Data records |
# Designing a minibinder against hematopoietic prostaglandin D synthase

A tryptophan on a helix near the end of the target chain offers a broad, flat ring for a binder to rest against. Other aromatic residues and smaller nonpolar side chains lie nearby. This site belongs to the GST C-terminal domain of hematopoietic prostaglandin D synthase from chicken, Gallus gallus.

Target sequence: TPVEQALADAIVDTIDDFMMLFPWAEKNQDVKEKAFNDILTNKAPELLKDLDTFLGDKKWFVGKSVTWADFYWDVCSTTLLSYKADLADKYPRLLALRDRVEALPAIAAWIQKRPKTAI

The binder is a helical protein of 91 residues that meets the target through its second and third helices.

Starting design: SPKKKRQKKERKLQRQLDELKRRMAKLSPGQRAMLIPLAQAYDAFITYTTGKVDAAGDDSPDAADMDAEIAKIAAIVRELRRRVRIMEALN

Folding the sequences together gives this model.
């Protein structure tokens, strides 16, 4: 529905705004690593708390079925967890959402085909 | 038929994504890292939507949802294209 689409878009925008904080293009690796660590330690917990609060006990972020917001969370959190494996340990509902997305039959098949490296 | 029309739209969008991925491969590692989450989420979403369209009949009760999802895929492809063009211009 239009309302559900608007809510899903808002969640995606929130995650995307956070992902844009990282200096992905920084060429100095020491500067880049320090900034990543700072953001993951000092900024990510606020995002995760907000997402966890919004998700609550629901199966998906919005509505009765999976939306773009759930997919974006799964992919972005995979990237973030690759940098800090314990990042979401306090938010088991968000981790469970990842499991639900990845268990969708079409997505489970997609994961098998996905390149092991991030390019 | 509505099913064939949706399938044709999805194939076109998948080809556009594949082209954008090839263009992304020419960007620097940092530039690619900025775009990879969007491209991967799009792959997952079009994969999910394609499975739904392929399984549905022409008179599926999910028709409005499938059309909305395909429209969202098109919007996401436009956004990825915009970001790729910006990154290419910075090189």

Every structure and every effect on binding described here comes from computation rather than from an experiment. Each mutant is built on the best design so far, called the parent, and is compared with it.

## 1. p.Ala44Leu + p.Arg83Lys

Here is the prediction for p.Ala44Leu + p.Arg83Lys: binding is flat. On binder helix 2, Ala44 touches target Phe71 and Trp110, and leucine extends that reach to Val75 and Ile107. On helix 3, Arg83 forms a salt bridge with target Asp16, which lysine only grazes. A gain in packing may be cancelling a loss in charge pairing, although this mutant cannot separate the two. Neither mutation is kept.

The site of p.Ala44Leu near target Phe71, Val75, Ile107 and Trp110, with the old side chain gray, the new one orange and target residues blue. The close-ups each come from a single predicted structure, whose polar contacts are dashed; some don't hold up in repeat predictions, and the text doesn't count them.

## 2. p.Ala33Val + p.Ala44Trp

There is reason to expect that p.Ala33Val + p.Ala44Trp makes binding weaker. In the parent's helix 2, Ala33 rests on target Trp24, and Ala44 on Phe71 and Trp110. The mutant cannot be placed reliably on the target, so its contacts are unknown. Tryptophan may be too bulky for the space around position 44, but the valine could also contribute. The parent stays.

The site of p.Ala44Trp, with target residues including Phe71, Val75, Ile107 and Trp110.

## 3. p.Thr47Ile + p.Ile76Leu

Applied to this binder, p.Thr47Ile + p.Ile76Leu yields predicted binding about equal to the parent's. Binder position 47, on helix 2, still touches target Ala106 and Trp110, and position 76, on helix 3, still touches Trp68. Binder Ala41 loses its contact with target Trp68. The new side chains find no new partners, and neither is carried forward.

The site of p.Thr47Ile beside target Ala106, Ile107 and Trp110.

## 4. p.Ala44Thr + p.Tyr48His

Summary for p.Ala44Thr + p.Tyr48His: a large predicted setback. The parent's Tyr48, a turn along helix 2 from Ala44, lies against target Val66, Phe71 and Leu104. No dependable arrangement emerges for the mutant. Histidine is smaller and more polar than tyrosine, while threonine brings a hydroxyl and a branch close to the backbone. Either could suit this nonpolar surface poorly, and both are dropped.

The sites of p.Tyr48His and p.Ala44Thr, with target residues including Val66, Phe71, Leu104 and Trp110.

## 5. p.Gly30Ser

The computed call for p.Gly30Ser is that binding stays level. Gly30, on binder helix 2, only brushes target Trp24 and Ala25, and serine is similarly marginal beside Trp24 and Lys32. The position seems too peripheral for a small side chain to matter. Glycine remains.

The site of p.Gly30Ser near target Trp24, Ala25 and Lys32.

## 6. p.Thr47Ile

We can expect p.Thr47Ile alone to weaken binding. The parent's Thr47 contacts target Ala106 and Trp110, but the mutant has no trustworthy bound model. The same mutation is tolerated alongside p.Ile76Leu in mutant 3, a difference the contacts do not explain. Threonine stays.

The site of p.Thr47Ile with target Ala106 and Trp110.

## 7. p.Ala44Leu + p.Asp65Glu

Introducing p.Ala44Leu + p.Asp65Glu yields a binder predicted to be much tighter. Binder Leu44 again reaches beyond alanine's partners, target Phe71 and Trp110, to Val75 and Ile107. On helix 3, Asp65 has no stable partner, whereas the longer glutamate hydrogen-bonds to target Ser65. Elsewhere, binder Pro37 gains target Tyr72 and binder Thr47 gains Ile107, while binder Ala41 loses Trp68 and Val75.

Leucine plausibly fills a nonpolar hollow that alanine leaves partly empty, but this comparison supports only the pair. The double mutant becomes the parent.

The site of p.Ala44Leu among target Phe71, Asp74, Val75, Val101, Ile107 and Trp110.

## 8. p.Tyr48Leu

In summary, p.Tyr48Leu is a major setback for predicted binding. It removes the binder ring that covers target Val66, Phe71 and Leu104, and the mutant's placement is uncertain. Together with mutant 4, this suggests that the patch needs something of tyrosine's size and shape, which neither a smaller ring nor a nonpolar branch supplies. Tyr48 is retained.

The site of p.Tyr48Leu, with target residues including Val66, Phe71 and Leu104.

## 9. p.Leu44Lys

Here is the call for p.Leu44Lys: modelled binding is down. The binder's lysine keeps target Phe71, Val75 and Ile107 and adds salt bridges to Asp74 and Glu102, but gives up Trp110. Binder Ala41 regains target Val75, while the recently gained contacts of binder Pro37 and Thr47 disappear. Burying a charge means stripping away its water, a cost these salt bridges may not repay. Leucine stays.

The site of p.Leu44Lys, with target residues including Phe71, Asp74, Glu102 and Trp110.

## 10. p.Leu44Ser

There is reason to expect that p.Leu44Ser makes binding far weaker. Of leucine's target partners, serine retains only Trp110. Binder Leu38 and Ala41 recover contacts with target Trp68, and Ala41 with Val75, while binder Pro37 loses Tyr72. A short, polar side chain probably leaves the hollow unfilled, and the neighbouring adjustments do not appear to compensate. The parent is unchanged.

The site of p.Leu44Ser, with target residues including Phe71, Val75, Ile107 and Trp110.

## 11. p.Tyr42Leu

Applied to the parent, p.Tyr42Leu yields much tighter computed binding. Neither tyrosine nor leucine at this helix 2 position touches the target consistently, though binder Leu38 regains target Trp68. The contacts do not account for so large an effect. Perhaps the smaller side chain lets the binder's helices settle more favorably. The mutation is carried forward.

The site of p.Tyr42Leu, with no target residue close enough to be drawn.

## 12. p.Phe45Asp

About this exercise |
Among the records above, extract exactly the lines from the line with "A tryptophan on" to the line with "Folding the sequences", both lines included, and leave out the rest.

Solution to this task |
A tryptophan on a helix near the end of the target chain offers a broad, flat ring for a binder to rest against. Other aromatic residues and smaller nonpolar side chains lie nearby. This site belongs to the GST C-terminal domain of hematopoietic prostaglandin D synthase from chicken, Gallus gallus.

Target sequence: TPVEQALADAIVDTIDDFMMLFPWAEKNQDVKEKAFNDILTNKAPELLKDLDTFLGDKKWFVGKSVTWADFYWDVCSTTLLSYKADLADKYPRLLALRDRVEALPAIAAWIQKRPKTAI

The binder is a helical protein of 91 residues that meets the target through its second and third helices.

Starting design: SPKKKRQKKERKLQRQLDELKRRMAKLSPGQRAMLIPLAQAYDAFITYTTGKVDAAGDDSPDAADMDAEIAKIAAIVRELRRRVRIMEALN

Folding the sequences together gives this model.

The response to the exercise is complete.